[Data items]
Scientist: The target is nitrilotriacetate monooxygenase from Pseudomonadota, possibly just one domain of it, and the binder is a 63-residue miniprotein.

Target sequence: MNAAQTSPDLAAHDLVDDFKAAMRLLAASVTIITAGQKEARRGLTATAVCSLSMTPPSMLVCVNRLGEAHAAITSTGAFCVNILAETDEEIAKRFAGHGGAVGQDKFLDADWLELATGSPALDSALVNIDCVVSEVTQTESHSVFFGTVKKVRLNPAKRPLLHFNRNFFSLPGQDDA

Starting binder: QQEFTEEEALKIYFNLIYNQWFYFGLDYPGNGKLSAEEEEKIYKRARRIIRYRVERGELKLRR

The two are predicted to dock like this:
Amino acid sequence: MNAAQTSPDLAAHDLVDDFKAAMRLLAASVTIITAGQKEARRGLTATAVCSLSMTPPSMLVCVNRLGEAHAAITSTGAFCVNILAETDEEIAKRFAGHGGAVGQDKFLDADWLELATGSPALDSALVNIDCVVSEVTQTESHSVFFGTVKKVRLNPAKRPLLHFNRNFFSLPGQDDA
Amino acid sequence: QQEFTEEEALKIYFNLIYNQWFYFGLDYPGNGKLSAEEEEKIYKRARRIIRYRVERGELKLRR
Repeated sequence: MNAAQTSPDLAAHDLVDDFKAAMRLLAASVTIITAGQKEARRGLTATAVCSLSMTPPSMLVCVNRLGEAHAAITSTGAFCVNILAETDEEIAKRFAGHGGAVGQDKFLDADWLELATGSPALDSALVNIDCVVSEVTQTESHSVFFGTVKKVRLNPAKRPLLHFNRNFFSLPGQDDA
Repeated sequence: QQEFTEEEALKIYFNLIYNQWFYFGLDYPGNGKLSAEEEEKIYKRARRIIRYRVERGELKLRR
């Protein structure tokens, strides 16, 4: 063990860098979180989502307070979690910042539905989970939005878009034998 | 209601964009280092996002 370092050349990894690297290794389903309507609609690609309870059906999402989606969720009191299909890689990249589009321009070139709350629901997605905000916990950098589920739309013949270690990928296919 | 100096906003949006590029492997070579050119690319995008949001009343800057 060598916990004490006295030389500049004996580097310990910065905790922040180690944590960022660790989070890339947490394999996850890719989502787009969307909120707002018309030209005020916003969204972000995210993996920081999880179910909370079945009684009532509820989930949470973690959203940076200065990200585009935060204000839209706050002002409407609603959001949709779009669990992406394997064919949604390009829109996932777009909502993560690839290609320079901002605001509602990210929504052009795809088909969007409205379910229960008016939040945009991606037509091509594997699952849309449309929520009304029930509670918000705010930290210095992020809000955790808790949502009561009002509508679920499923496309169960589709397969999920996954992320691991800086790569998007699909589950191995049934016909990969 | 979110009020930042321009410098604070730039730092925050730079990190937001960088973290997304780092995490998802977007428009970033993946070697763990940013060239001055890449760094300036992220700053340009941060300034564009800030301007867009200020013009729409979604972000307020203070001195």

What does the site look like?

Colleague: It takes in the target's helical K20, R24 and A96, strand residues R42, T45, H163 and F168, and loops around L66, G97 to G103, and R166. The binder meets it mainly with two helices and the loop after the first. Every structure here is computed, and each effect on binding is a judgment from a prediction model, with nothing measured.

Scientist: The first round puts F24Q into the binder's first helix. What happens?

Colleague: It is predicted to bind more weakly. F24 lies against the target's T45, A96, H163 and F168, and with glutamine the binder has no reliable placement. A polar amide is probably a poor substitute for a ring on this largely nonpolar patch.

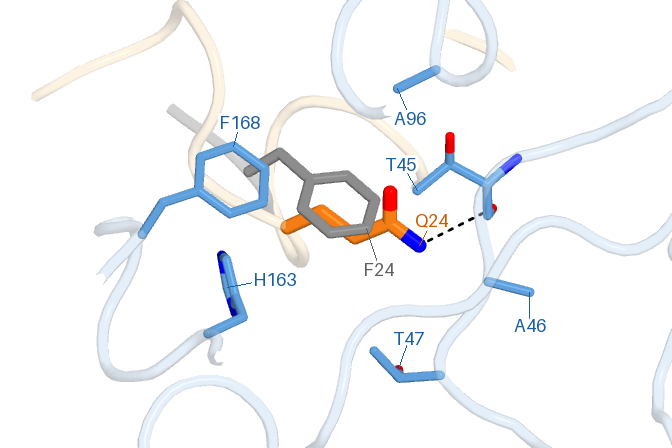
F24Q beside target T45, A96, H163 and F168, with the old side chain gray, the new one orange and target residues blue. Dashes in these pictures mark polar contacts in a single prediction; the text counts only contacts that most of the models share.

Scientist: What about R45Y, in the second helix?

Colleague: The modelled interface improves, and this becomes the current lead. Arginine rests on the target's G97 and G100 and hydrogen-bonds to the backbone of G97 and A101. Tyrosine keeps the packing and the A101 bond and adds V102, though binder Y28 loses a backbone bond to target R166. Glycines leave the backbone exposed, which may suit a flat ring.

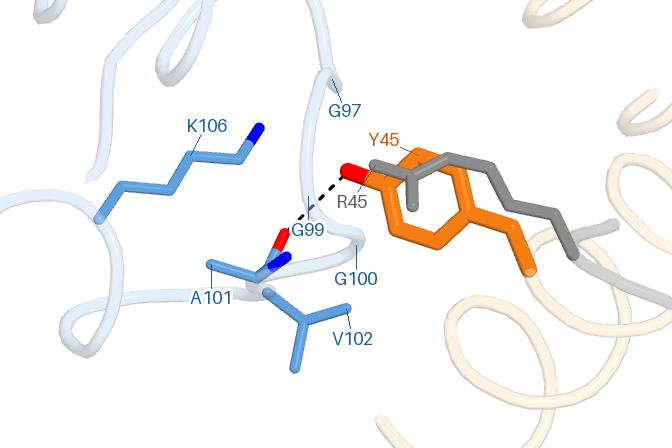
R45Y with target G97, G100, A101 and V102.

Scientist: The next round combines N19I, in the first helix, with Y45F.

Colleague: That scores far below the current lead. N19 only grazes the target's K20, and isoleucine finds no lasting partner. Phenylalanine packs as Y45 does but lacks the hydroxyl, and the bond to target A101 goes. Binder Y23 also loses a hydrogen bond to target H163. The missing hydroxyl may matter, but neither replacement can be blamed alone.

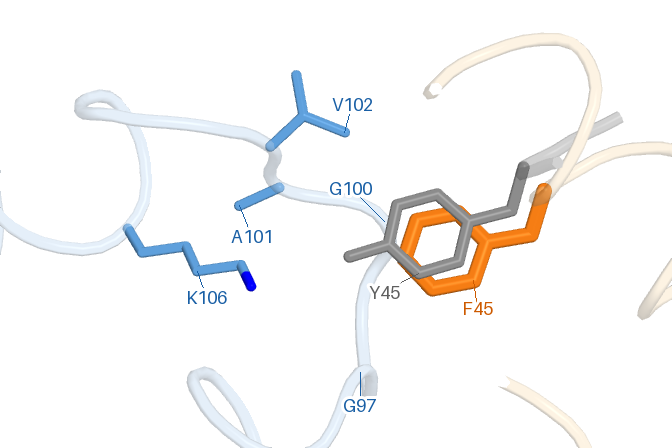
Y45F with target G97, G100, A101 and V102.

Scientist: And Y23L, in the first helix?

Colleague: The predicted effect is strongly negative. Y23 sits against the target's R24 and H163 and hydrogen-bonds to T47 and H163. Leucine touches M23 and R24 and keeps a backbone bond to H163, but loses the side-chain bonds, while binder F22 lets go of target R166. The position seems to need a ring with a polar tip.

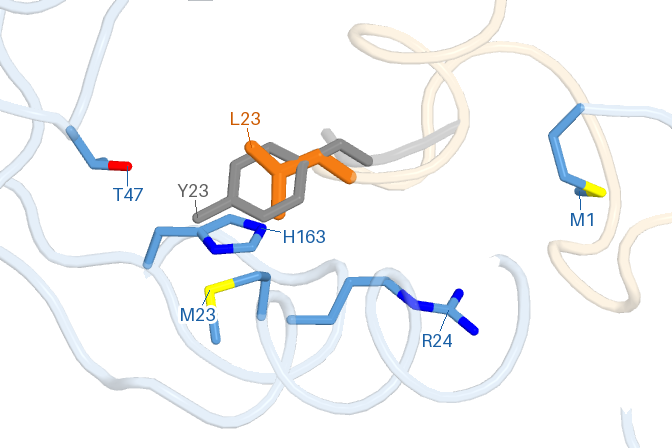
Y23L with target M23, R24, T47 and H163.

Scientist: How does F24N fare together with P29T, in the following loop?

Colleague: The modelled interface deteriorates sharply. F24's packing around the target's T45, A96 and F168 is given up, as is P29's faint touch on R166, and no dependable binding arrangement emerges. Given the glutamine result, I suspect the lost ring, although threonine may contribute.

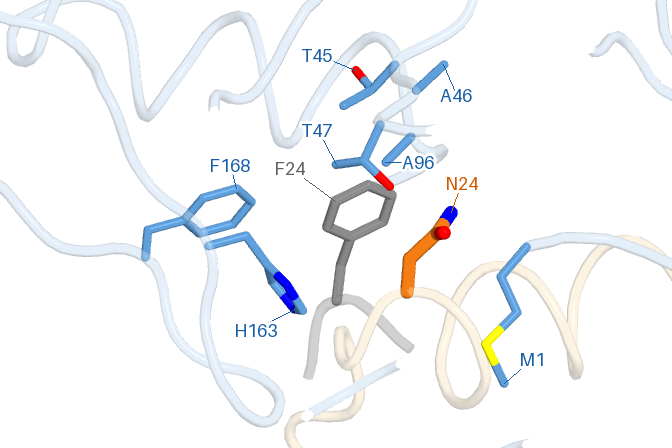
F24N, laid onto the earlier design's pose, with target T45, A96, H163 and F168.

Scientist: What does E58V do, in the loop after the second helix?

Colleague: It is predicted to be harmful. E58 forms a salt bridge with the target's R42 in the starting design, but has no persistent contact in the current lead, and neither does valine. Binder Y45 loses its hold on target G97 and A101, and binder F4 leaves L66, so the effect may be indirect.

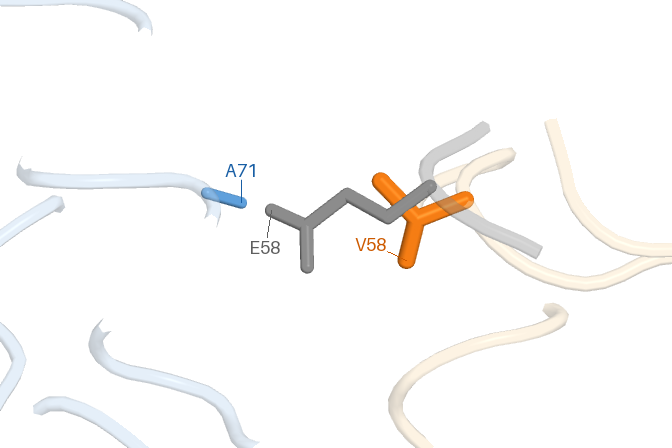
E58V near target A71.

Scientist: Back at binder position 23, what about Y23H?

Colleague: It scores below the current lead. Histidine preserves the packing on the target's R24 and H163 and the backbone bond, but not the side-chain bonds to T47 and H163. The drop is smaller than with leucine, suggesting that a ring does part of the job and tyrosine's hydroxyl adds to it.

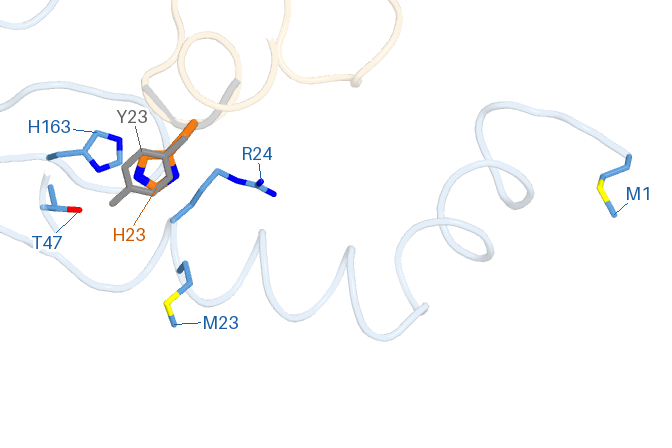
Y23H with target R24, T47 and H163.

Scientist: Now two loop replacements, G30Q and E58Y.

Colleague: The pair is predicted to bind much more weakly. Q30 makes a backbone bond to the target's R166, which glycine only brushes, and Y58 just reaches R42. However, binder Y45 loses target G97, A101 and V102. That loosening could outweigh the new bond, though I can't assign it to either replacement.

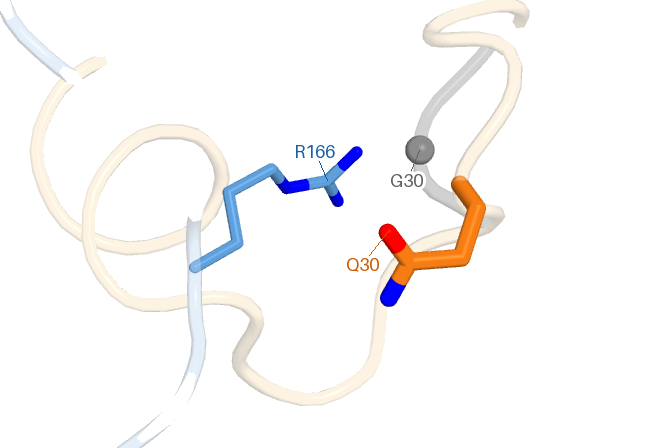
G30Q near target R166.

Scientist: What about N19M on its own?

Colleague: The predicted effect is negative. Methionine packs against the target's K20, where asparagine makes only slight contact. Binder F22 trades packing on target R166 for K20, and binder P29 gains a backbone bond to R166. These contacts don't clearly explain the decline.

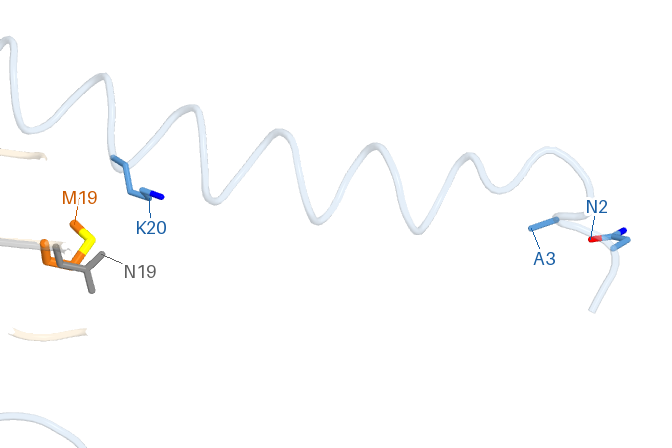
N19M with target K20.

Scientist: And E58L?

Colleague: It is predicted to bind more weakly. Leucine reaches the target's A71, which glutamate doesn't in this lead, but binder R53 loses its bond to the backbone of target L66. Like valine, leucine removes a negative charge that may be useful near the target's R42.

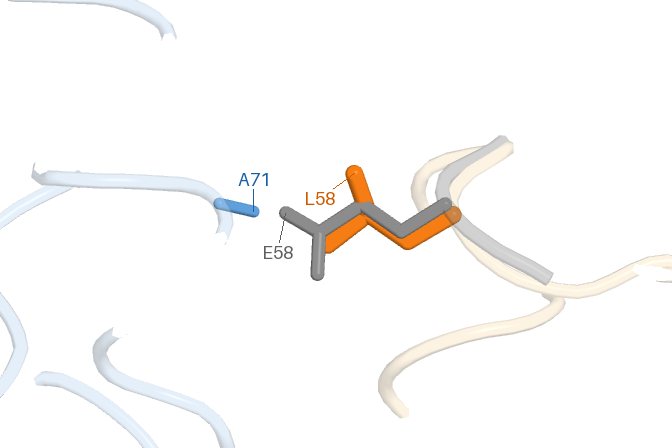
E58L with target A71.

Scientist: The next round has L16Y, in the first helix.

[Aim of the task] The lines above must be transcribed exactly, with every picture left out.

[Solution for this task]
Scientist: The target is nitrilotriacetate monooxygenase from Pseudomonadota, possibly just one domain of it, and the binder is a 63-residue miniprotein.

Target sequence: MNAAQTSPDLAAHDLVDDFKAAMRLLAASVTIITAGQKEARRGLTATAVCSLSMTPPSMLVCVNRLGEAHAAITSTGAFCVNILAETDEEIAKRFAGHGGAVGQDKFLDADWLELATGSPALDSALVNIDCVVSEVTQTESHSVFFGTVKKVRLNPAKRPLLHFNRNFFSLPGQDDA

Starting binder: QQEFTEEEALKIYFNLIYNQWFYFGLDYPGNGKLSAEEEEKIYKRARRIIRYRVERGELKLRR

The two are predicted to dock like this:
Amino acid sequence: MNAAQTSPDLAAHDLVDDFKAAMRLLAASVTIITAGQKEARRGLTATAVCSLSMTPPSMLVCVNRLGEAHAAITSTGAFCVNILAETDEEIAKRFAGHGGAVGQDKFLDADWLELATGSPALDSALVNIDCVVSEVTQTESHSVFFGTVKKVRLNPAKRPLLHFNRNFFSLPGQDDA
Amino acid sequence: QQEFTEEEALKIYFNLIYNQWFYFGLDYPGNGKLSAEEEEKIYKRARRIIRYRVERGELKLRR
Repeated sequence: MNAAQTSPDLAAHDLVDDFKAAMRLLAASVTIITAGQKEARRGLTATAVCSLSMTPPSMLVCVNRLGEAHAAITSTGAFCVNILAETDEEIAKRFAGHGGAVGQDKFLDADWLELATGSPALDSALVNIDCVVSEVTQTESHSVFFGTVKKVRLNPAKRPLLHFNRNFFSLPGQDDA
Repeated sequence: QQEFTEEEALKIYFNLIYNQWFYFGLDYPGNGKLSAEEEEKIYKRARRIIRYRVERGELKLRR
């Protein structure tokens, strides 16, 4: 063990860098979180989502307070979690910042539905989970939005878009034998 | 209601964009280092996002 370092050349990894690297290794389903309507609609690609309870059906999402989606969720009191299909890689990249589009321009070139709350629901997605905000916990950098589920739309013949270690990928296919 | 100096906003949006590029492997070579050119690319995008949001009343800057 060598916990004490006295030389500049004996580097310990910065905790922040180690944590960022660790989070890339947490394999996850890719989502787009969307909120707002018309030209005020916003969204972000995210993996920081999880179910909370079945009684009532509820989930949470973690959203940076200065990200585009935060204000839209706050002002409407609603959001949709779009669990992406394997064919949604390009829109996932777009909502993560690839290609320079901002605001509602990210929504052009795809088909969007409205379910229960008016939040945009991606037509091509594997699952849309449309929520009304029930509670918000705010930290210095992020809000955790808790949502009561009002509508679920499923496309169960589709397969999920996954992320691991800086790569998007699909589950191995049934016909990969 | 979110009020930042321009410098604070730039730092925050730079990190937001960088973290997304780092995490998802977007428009970033993946070697763990940013060239001055890449760094300036992220700053340009941060300034564009800030301007867009200020013009729409979604972000307020203070001195």

What does the site look like?

Colleague: It takes in the target's helical K20, R24 and A96, strand residues R42, T45, H163 and F168, and loops around L66, G97 to G103, and R166. The binder meets it mainly with two helices and the loop after the first. Every structure here is computed, and each effect on binding is a judgment from a prediction model, with nothing measured.

Scientist: The first round puts F24Q into the binder's first helix. What happens?

Colleague: It is predicted to bind more weakly. F24 lies against the target's T45, A96, H163 and F168, and with glutamine the binder has no reliable placement. A polar amide is probably a poor substitute for a ring on this largely nonpolar patch.

F24Q beside target T45, A96, H163 and F168, with the old side chain gray, the new one orange and target residues blue. Dashes in these pictures mark polar contacts in a single prediction; the text counts only contacts that most of the models share.

Scientist: What about R45Y, in the second helix?

Colleague: The modelled interface improves, and this becomes the current lead. Arginine rests on the target's G97 and G100 and hydrogen-bonds to the backbone of G97 and A101. Tyrosine keeps the packing and the A101 bond and adds V102, though binder Y28 loses a backbone bond to target R166. Glycines leave the backbone exposed, which may suit a flat ring.

R45Y with target G97, G100, A101 and V102.

Scientist: The next round combines N19I, in the first helix, with Y45F.

Colleague: That scores far below the current lead. N19 only grazes the target's K20, and isoleucine finds no lasting partner. Phenylalanine packs as Y45 does but lacks the hydroxyl, and the bond to target A101 goes. Binder Y23 also loses a hydrogen bond to target H163. The missing hydroxyl may matter, but neither replacement can be blamed alone.

Y45F with target G97, G100, A101 and V102.

Scientist: And Y23L, in the first helix?

Colleague: The predicted effect is strongly negative. Y23 sits against the target's R24 and H163 and hydrogen-bonds to T47 and H163. Leucine touches M23 and R24 and keeps a backbone bond to H163, but loses the side-chain bonds, while binder F22 lets go of target R166. The position seems to need a ring with a polar tip.

Y23L with target M23, R24, T47 and H163.

Scientist: How does F24N fare together with P29T, in the following loop?

Colleague: The modelled interface deteriorates sharply. F24's packing around the target's T45, A96 and F168 is given up, as is P29's faint touch on R166, and no dependable binding arrangement emerges. Given the glutamine result, I suspect the lost ring, although threonine may contribute.

F24N, laid onto the earlier design's pose, with target T45, A96, H163 and F168.

Scientist: What does E58V do, in the loop after the second helix?

Colleague: It is predicted to be harmful. E58 forms a salt bridge with the target's R42 in the starting design, but has no persistent contact in the current lead, and neither does valine. Binder Y45 loses its hold on target G97 and A101, and binder F4 leaves L66, so the effect may be indirect.

E58V near target A71.

Scientist: Back at binder position 23, what about Y23H?

Colleague: It scores below the current lead. Histidine preserves the packing on the target's R24 and H163 and the backbone bond, but not the side-chain bonds to T47 and H163. The drop is smaller than with leucine, suggesting that a ring does part of the job and tyrosine's hydroxyl adds to it.

Y23H with target R24, T47 and H163.

Scientist: Now two loop replacements, G30Q and E58Y.

Colleague: The pair is predicted to bind much more weakly. Q30 makes a backbone bond to the target's R166, which glycine only brushes, and Y58 just reaches R42. However, binder Y45 loses target G97, A101 and V102. That loosening could outweigh the new bond, though I can't assign it to either replacement.

G30Q near target R166.

Scientist: What about N19M on its own?

Colleague: The predicted effect is negative. Methionine packs against the target's K20, where asparagine makes only slight contact. Binder F22 trades packing on target R166 for K20, and binder P29 gains a backbone bond to R166. These contacts don't clearly explain the decline.

N19M with target K20.

Scientist: And E58L?

Colleague: It is predicted to bind more weakly. Leucine reaches the target's A71, which glutamate doesn't in this lead, but binder R53 loses its bond to the backbone of target L66. Like valine, leucine removes a negative charge that may be useful near the target's R42.

E58L with target A71.

Scientist: The next round has L16Y, in the first helix.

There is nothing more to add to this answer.